**How to complete this task**
Your reply should reproduce each entry exactly and contain no pictures.

**Task input**
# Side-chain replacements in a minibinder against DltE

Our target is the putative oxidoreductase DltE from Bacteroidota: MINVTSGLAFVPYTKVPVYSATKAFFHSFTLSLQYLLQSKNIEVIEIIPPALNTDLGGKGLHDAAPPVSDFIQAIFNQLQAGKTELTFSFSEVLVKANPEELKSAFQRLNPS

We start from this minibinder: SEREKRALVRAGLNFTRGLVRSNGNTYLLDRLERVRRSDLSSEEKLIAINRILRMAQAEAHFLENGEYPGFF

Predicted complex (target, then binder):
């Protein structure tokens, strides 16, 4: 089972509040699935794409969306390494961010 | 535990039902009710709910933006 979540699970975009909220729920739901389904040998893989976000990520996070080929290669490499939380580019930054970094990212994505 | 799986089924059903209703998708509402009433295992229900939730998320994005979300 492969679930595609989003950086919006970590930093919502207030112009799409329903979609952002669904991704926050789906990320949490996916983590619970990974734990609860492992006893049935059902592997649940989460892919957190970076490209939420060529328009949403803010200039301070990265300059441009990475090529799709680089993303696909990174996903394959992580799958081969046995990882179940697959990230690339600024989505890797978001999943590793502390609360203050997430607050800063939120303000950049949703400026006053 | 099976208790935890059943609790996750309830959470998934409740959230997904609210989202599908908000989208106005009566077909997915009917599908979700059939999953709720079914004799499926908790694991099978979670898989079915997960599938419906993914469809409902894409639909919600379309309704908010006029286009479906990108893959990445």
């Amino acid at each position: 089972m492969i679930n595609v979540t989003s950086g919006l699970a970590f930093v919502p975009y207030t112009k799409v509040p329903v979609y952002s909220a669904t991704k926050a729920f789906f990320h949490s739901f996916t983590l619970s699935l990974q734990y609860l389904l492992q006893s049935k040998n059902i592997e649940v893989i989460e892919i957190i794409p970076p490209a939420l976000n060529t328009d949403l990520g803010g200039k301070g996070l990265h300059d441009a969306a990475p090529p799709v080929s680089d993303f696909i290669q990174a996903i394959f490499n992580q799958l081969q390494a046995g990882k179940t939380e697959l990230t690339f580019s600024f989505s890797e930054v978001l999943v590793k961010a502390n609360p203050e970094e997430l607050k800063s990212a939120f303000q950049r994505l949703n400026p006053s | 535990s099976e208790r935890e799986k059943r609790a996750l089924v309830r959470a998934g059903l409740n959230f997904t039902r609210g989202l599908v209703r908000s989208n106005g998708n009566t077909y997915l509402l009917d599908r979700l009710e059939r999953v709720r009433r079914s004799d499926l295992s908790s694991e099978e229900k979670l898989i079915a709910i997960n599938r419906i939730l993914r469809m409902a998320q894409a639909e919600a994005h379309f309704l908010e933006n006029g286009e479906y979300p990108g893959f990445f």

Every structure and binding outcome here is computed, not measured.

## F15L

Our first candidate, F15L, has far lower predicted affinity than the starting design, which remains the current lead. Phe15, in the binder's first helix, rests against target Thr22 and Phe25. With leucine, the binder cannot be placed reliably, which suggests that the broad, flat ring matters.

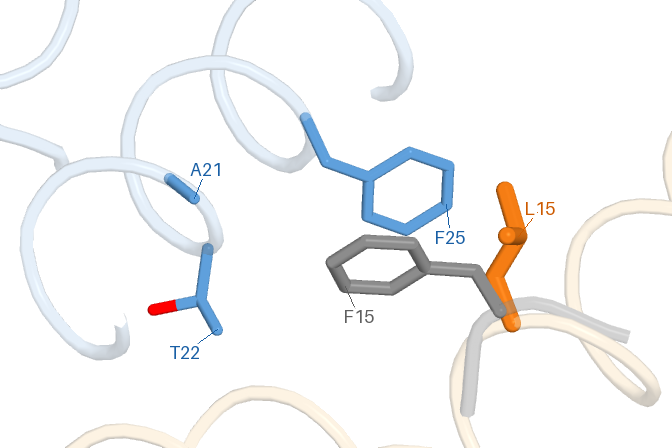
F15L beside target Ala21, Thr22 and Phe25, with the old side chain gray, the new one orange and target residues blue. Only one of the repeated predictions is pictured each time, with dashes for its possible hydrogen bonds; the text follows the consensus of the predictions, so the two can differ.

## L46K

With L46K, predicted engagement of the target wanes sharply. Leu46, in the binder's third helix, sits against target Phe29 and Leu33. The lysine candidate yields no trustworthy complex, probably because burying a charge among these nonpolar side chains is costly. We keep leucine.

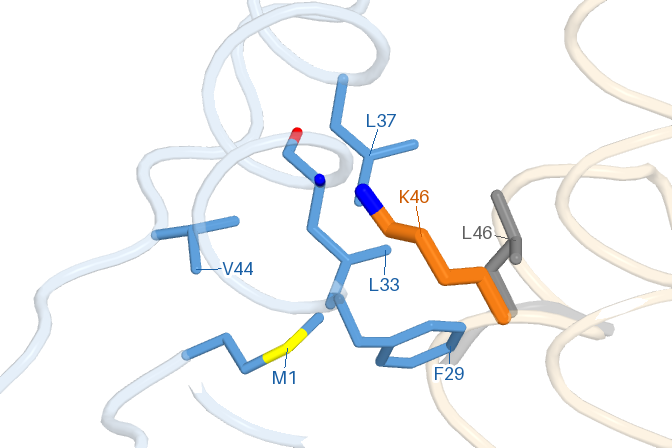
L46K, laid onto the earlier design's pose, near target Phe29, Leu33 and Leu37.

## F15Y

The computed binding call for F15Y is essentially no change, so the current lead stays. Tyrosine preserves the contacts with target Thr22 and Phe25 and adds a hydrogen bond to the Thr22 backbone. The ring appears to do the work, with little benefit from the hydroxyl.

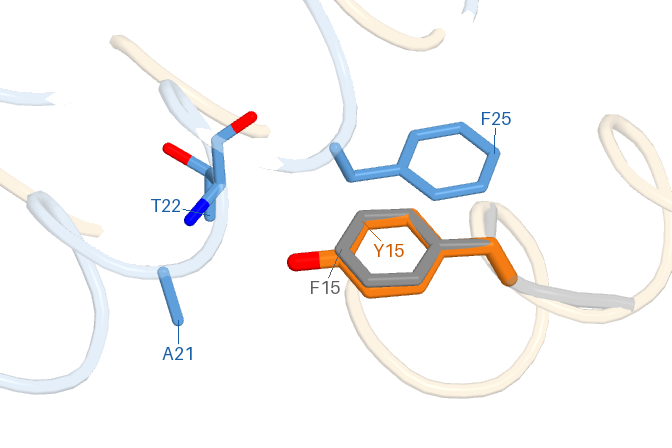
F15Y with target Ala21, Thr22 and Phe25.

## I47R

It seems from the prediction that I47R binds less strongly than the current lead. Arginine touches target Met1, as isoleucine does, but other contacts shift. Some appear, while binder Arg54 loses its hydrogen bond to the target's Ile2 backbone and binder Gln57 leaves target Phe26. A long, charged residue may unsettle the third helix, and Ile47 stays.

**Reply to the task**
# Side-chain replacements in a minibinder against DltE

Our target is the putative oxidoreductase DltE from Bacteroidota: MINVTSGLAFVPYTKVPVYSATKAFFHSFTLSLQYLLQSKNIEVIEIIPPALNTDLGGKGLHDAAPPVSDFIQAIFNQLQAGKTELTFSFSEVLVKANPEELKSAFQRLNPS

We start from this minibinder: SEREKRALVRAGLNFTRGLVRSNGNTYLLDRLERVRRSDLSSEEKLIAINRILRMAQAEAHFLENGEYPGFF

Predicted complex (target, then binder):
């Protein structure tokens, strides 16, 4: 089972509040699935794409969306390494961010 | 535990039902009710709910933006 979540699970975009909220729920739901389904040998893989976000990520996070080929290669490499939380580019930054970094990212994505 | 799986089924059903209703998708509402009433295992229900939730998320994005979300 492969679930595609989003950086919006970590930093919502207030112009799409329903979609952002669904991704926050789906990320949490996916983590619970990974734990609860492992006893049935059902592997649940989460892919957190970076490209939420060529328009949403803010200039301070990265300059441009990475090529799709680089993303696909990174996903394959992580799958081969046995990882179940697959990230690339600024989505890797978001999943590793502390609360203050997430607050800063939120303000950049949703400026006053 | 099976208790935890059943609790996750309830959470998934409740959230997904609210989202599908908000989208106005009566077909997915009917599908979700059939999953709720079914004799499926908790694991099978979670898989079915997960599938419906993914469809409902894409639909919600379309309704908010006029286009479906990108893959990445």
């Amino acid at each position: 089972m492969i679930n595609v979540t989003s950086g919006l699970a970590f930093v919502p975009y207030t112009k799409v509040p329903v979609y952002s909220a669904t991704k926050a729920f789906f990320h949490s739901f996916t983590l619970s699935l990974q734990y609860l389904l492992q006893s049935k040998n059902i592997e649940v893989i989460e892919i957190i794409p970076p490209a939420l976000n060529t328009d949403l990520g803010g200039k301070g996070l990265h300059d441009a969306a990475p090529p799709v080929s680089d993303f696909i290669q990174a996903i394959f490499n992580q799958l081969q390494a046995g990882k179940t939380e697959l990230t690339f580019s600024f989505s890797e930054v978001l999943v590793k961010a502390n609360p203050e970094e997430l607050k800063s990212a939120f303000q950049r994505l949703n400026p006053s | 535990s099976e208790r935890e799986k059943r609790a996750l089924v309830r959470a998934g059903l409740n959230f997904t039902r609210g989202l599908v209703r908000s989208n106005g998708n009566t077909y997915l509402l009917d599908r979700l009710e059939r999953v709720r009433r079914s004799d499926l295992s908790s694991e099978e229900k979670l898989i079915a709910i997960n599938r419906i939730l993914r469809m409902a998320q894409a639909e919600a994005h379309f309704l908010e933006n006029g286009e479906y979300p990108g893959f990445f």

Every structure and binding outcome here is computed, not measured.

## F15L

Our first candidate, F15L, has far lower predicted affinity than the starting design, which remains the current lead. Phe15, in the binder's first helix, rests against target Thr22 and Phe25. With leucine, the binder cannot be placed reliably, which suggests that the broad, flat ring matters.

F15L beside target Ala21, Thr22 and Phe25, with the old side chain gray, the new one orange and target residues blue. Only one of the repeated predictions is pictured each time, with dashes for its possible hydrogen bonds; the text follows the consensus of the predictions, so the two can differ.

## L46K

With L46K, predicted engagement of the target wanes sharply. Leu46, in the binder's third helix, sits against target Phe29 and Leu33. The lysine candidate yields no trustworthy complex, probably because burying a charge among these nonpolar side chains is costly. We keep leucine.

L46K, laid onto the earlier design's pose, near target Phe29, Leu33 and Leu37.

## F15Y

The computed binding call for F15Y is essentially no change, so the current lead stays. Tyrosine preserves the contacts with target Thr22 and Phe25 and adds a hydrogen bond to the Thr22 backbone. The ring appears to do the work, with little benefit from the hydroxyl.

F15Y with target Ala21, Thr22 and Phe25.

## I47R

It seems from the prediction that I47R binds less strongly than the current lead. Arginine touches target Met1, as isoleucine does, but other contacts shift. Some appear, while binder Arg54 loses its hydrogen bond to the target's Ile2 backbone and binder Gln57 leaves target Phe26. A long, charged residue may unsettle the third helix, and Ile47 stays.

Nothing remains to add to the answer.